Assignment >> There are pictures in the records below; leave them out and set down exactly the lines from the one holding "User: What is predicted to happen to binding of" through the one holding "Close-up of the Ile53".

++++++++++

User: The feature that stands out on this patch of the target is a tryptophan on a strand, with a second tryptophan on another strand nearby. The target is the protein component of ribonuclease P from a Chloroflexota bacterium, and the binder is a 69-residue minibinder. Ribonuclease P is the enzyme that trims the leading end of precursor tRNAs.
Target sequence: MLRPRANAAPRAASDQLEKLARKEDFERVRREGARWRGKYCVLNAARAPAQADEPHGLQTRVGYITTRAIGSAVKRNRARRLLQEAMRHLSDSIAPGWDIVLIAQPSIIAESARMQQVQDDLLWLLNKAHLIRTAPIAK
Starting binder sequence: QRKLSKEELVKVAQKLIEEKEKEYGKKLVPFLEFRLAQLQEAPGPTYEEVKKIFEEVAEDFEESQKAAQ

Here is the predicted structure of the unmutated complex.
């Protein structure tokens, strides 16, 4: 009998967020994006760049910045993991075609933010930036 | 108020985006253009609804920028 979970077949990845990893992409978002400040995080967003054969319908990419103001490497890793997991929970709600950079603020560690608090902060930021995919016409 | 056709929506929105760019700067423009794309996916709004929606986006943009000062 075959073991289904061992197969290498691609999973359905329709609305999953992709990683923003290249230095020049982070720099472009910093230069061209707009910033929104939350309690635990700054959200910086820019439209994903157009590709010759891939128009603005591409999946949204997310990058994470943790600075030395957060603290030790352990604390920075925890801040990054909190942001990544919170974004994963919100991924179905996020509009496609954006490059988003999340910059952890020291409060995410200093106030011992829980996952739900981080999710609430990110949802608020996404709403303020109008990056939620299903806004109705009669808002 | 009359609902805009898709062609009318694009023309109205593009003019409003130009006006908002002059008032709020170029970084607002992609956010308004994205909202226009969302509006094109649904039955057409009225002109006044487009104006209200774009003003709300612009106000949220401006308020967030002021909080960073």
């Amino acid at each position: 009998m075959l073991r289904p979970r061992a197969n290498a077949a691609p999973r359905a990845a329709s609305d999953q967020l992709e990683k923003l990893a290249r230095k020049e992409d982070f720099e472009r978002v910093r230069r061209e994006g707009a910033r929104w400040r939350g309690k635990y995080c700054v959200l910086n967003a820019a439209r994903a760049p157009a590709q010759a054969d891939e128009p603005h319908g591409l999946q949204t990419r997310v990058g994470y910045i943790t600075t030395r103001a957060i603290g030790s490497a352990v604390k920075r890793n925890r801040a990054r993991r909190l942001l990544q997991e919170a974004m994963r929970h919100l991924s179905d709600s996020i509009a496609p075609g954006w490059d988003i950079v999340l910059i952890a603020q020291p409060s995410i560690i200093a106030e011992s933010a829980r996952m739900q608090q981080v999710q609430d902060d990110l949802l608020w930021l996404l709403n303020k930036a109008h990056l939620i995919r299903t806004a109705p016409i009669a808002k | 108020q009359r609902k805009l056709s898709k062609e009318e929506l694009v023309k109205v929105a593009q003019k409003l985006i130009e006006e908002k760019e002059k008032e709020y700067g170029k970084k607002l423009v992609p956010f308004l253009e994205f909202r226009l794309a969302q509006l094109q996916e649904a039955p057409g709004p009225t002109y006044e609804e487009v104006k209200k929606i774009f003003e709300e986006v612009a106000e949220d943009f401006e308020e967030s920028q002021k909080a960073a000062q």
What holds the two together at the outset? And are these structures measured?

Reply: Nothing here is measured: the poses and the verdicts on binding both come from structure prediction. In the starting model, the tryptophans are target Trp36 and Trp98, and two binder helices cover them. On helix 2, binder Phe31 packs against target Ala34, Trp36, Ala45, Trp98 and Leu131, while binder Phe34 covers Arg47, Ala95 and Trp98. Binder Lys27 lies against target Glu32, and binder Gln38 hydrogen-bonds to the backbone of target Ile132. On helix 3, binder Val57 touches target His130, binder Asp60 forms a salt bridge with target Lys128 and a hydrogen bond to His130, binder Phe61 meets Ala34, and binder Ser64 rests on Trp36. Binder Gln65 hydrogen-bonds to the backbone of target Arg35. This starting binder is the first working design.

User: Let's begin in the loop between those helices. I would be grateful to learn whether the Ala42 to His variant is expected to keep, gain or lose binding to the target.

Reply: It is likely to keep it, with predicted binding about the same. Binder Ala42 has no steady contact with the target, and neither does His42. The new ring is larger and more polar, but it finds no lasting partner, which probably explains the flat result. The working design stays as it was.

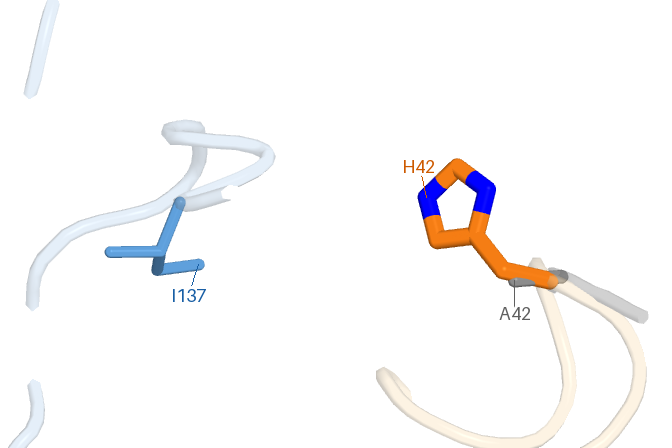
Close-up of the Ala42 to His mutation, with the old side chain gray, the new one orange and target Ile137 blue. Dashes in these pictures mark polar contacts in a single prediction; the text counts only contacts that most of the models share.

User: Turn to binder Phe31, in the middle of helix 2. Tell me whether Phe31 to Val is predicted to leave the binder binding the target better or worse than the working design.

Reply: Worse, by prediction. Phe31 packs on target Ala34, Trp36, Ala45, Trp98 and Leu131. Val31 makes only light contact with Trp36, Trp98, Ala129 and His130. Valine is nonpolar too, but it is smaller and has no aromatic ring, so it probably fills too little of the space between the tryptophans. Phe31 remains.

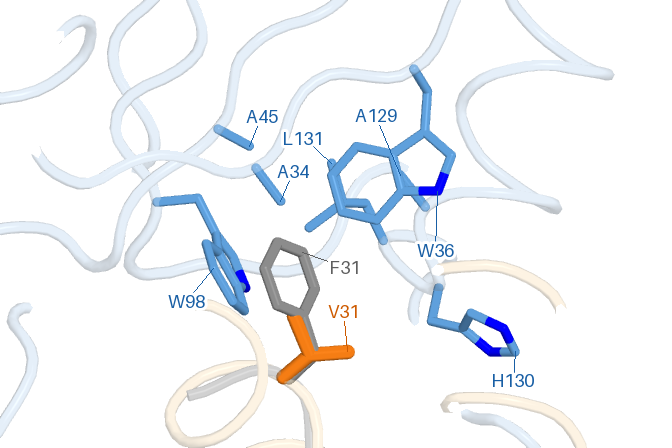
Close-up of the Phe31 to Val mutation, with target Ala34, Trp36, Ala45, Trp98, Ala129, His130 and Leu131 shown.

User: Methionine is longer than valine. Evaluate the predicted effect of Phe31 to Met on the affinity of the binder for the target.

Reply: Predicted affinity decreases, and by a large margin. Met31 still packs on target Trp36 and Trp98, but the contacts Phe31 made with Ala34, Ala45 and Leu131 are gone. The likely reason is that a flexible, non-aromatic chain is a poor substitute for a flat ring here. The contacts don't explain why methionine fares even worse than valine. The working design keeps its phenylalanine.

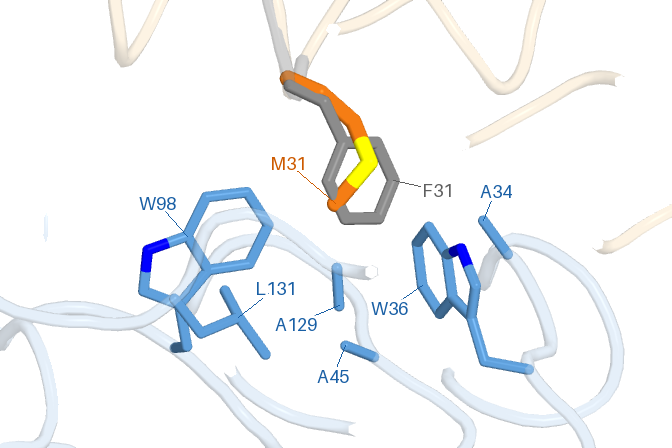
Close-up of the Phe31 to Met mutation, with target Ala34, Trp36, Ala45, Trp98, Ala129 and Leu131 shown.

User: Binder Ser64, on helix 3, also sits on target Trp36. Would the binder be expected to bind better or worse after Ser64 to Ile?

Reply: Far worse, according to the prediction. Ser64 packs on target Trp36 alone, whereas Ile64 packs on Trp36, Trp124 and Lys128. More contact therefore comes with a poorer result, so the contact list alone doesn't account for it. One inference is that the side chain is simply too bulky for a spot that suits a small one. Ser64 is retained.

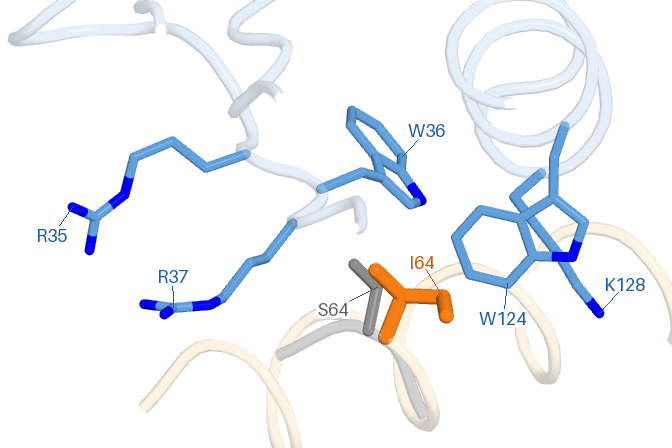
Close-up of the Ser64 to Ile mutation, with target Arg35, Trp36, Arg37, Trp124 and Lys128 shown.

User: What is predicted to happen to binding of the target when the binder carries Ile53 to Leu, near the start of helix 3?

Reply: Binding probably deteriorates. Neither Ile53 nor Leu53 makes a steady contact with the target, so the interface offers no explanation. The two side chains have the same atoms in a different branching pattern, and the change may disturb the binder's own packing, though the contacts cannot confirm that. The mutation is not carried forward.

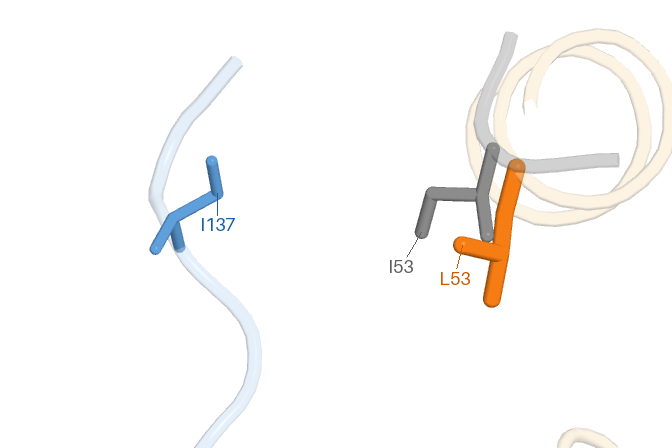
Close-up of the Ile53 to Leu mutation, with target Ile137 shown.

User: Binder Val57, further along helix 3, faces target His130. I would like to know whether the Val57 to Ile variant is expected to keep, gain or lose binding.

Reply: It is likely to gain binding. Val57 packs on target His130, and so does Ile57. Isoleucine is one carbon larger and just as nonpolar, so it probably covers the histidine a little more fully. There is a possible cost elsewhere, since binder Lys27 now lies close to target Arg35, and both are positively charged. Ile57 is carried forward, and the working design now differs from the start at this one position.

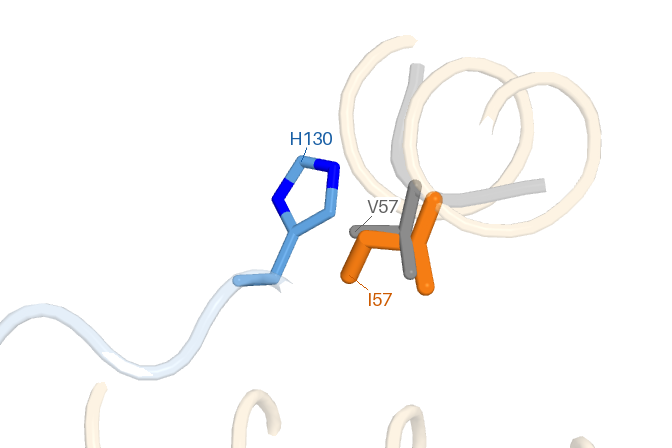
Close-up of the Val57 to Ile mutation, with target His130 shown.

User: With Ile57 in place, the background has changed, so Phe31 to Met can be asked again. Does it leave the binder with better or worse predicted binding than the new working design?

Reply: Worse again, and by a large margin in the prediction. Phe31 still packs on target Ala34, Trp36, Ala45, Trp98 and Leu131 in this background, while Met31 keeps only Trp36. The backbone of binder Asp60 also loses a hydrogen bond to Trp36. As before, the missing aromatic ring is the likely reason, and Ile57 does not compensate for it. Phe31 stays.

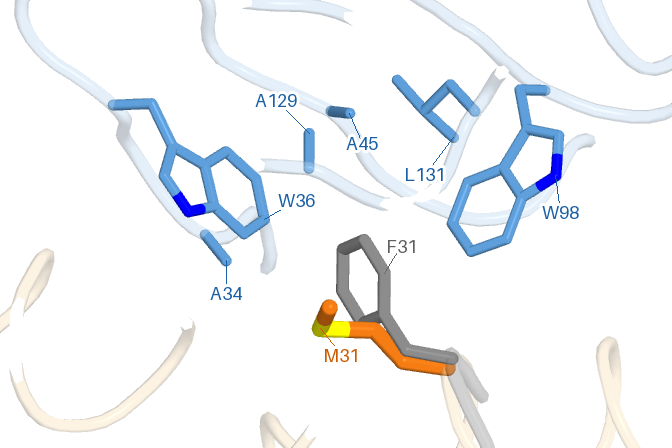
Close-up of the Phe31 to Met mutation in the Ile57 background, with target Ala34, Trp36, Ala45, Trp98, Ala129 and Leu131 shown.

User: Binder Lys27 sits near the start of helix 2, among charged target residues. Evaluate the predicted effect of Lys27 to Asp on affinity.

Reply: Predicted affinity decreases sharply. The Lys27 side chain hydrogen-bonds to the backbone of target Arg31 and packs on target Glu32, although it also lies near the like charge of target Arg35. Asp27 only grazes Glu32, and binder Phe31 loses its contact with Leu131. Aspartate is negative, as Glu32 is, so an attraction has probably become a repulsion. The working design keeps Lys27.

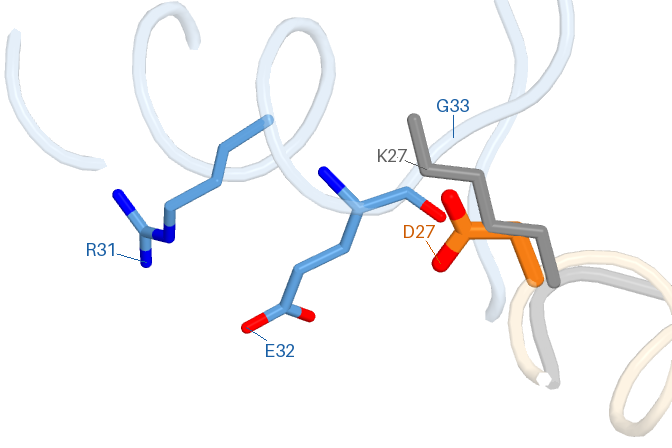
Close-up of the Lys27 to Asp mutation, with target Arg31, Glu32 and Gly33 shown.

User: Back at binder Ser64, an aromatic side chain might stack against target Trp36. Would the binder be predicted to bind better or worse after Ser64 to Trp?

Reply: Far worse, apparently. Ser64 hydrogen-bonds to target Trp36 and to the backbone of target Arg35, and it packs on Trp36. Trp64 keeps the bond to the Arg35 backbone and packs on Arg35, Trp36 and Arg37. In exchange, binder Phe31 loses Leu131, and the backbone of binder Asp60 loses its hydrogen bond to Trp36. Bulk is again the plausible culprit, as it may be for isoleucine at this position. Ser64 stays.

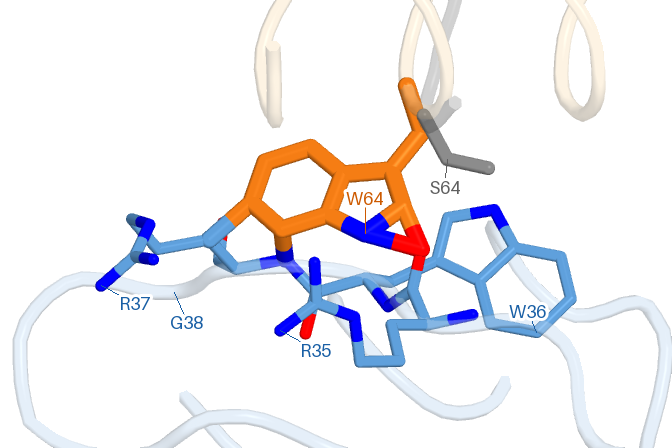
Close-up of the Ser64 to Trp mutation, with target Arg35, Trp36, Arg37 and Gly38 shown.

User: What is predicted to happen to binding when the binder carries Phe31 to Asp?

++++++++++

Solution to the exercise >>
User: What is predicted to happen to binding of the target when the binder carries Ile53 to Leu, near the start of helix 3?

Reply: Binding probably deteriorates. Neither Ile53 nor Leu53 makes a steady contact with the target, so the interface offers no explanation. The two side chains have the same atoms in a different branching pattern, and the change may disturb the binder's own packing, though the contacts cannot confirm that. The mutation is not carried forward.

Close-up of the Ile53 to Leu mutation, with target Ile137 shown.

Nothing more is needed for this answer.